Can have a look at the league stats here.
 

The Sean

Cricketer Of The Year
btw if we're dismissing Pele's record of over 1000 fc goals, do we have any idea how many other players came close to that? If defensive standards were so poor, there should be quite a few.
It was a hard enough league for Santos not to win every year despite (or perhaps because of) winning lots of international club matches (Libertadores and Intercontinental) and Pelé scoring 30+ goals nearly every season.
Exactly. Writing off Pele's goalscoring record as being hugely inflated by his performances for Santos both insults the quality of that league and also ignores his international record for Brazil, which was fantastic - 77 in 92 full internationals, 12 in 14 World Cup games. And we have to remember to take into account that he was an inside-left, not an out-and-out centre-forward, and was often just as much a creator as a scorer.
 

Teja.

Global Moderator
I do not know if Maradona was fed PED without his knowledge as a teenager, all I can rate him on is his effectiveness on the field and his achievements. Based on that, for me, he is without doubt the finest footballer of all-time.

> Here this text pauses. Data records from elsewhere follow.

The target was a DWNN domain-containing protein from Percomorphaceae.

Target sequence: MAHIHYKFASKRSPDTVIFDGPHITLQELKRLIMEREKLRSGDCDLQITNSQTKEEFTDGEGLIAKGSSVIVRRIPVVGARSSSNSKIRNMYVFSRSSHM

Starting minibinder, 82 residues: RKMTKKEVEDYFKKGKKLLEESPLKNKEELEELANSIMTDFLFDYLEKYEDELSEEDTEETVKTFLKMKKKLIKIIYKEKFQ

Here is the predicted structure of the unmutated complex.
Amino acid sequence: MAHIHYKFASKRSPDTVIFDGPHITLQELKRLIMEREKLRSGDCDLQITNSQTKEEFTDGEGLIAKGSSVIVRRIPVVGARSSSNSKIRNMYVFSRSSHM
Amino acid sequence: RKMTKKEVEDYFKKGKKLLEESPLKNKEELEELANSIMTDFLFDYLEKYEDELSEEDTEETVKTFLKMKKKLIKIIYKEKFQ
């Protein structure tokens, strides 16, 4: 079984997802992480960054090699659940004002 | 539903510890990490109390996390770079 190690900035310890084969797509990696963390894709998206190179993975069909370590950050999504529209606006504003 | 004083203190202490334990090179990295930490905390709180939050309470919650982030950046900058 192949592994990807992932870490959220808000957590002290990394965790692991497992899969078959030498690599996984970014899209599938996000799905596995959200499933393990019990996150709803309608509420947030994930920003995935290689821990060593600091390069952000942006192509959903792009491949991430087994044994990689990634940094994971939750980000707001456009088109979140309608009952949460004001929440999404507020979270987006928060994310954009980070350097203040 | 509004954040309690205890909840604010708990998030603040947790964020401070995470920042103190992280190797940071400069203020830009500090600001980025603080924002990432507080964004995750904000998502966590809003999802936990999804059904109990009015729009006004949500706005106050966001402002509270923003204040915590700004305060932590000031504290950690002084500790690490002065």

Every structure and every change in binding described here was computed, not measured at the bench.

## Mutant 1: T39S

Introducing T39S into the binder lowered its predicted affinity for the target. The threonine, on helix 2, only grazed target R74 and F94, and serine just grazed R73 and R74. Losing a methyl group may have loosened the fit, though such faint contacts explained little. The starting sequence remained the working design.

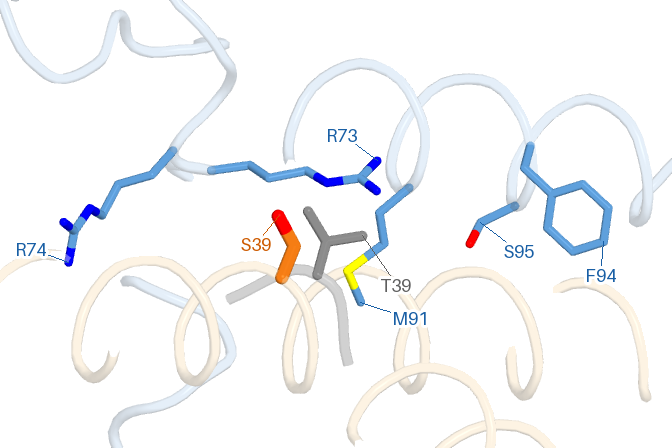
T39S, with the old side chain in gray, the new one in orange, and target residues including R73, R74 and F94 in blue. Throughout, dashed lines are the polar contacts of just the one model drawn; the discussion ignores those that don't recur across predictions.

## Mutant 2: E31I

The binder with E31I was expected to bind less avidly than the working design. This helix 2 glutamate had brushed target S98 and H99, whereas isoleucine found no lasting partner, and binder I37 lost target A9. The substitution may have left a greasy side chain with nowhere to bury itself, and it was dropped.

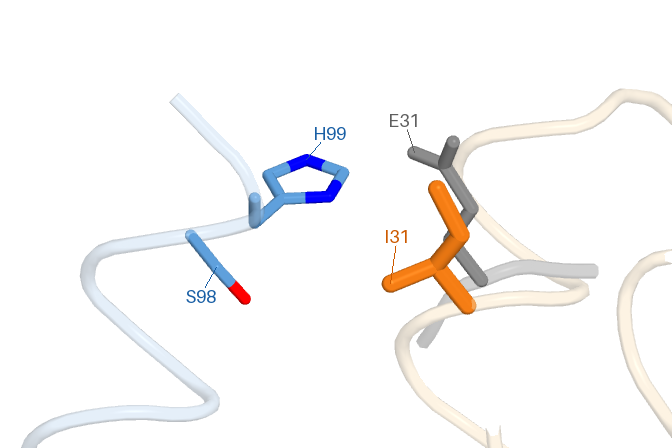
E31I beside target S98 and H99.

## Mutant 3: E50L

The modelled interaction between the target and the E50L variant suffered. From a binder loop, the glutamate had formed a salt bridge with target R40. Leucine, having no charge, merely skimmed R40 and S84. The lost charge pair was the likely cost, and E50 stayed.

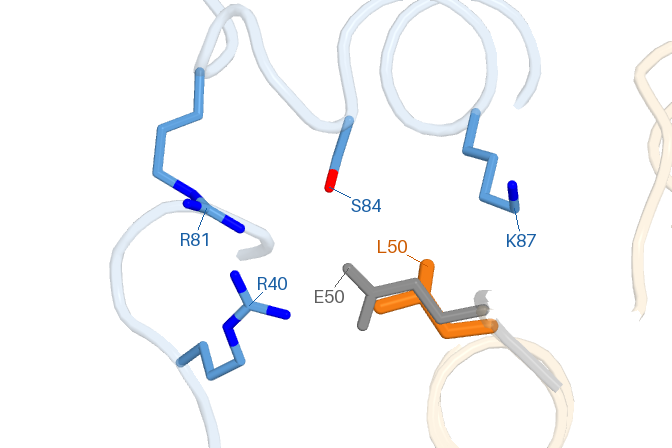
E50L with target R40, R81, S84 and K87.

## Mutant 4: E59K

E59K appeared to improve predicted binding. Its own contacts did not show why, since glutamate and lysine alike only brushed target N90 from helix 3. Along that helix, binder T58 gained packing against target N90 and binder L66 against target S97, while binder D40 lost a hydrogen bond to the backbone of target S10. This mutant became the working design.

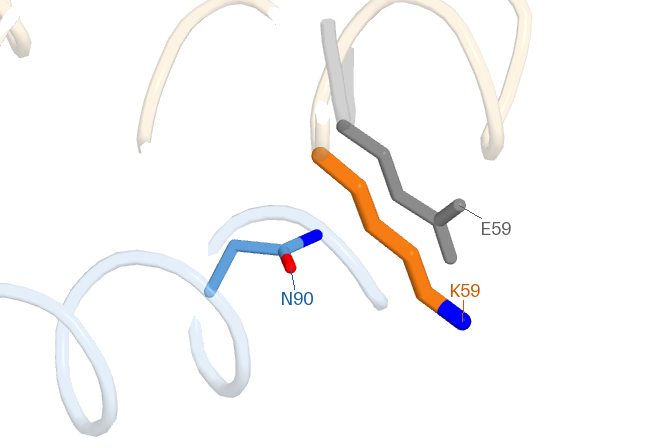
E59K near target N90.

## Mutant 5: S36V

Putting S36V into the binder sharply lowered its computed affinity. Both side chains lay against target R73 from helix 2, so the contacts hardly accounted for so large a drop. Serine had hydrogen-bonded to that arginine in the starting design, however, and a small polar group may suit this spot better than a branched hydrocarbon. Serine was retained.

My top five would look like this:-

1.Diego Maradona
2.Lev Yashin
3.Franz Beckenbauer
4.Alberto Di Stefeno
5.Pele
 

Goughy

Hall of Fame Member
Hmm, cheers for that, fairly interesting. Alarm bells go off when you ask someone for a source and they use the phrase "common knowledge" :p.
No problem. I just assumed it was something that people who have followed football for a long time would know. I have no problem with being asked for a source.

I dont know the medical science but its been said on a number of occasions that Maradona had to have his knees scraped regularly, in addition to other medical problems, to get rid of build up due to the growth agents he was fed as a child.
 

Goughy

Hall of Fame Member
His total number of goals - over 1000 ffs - scored counts for a lot imo, even if they were mostly scored for Santos. Given the quality of players produced, the Brazilian league can't have been complete crap, but obviously I'm guessing to some extent.
Bobby Charlton has a great quote. He was sat with Puskas when the news of the celebration over Peles 1000th goal came through. Charlton commented on how it was a great achievement. Puskas said it was but that he had got his 6 years earlier and had not made a fuss about it.

Pele = Great player but it is always hard to seperate the player from the hype. Fooballs Clay/Ali in that regard.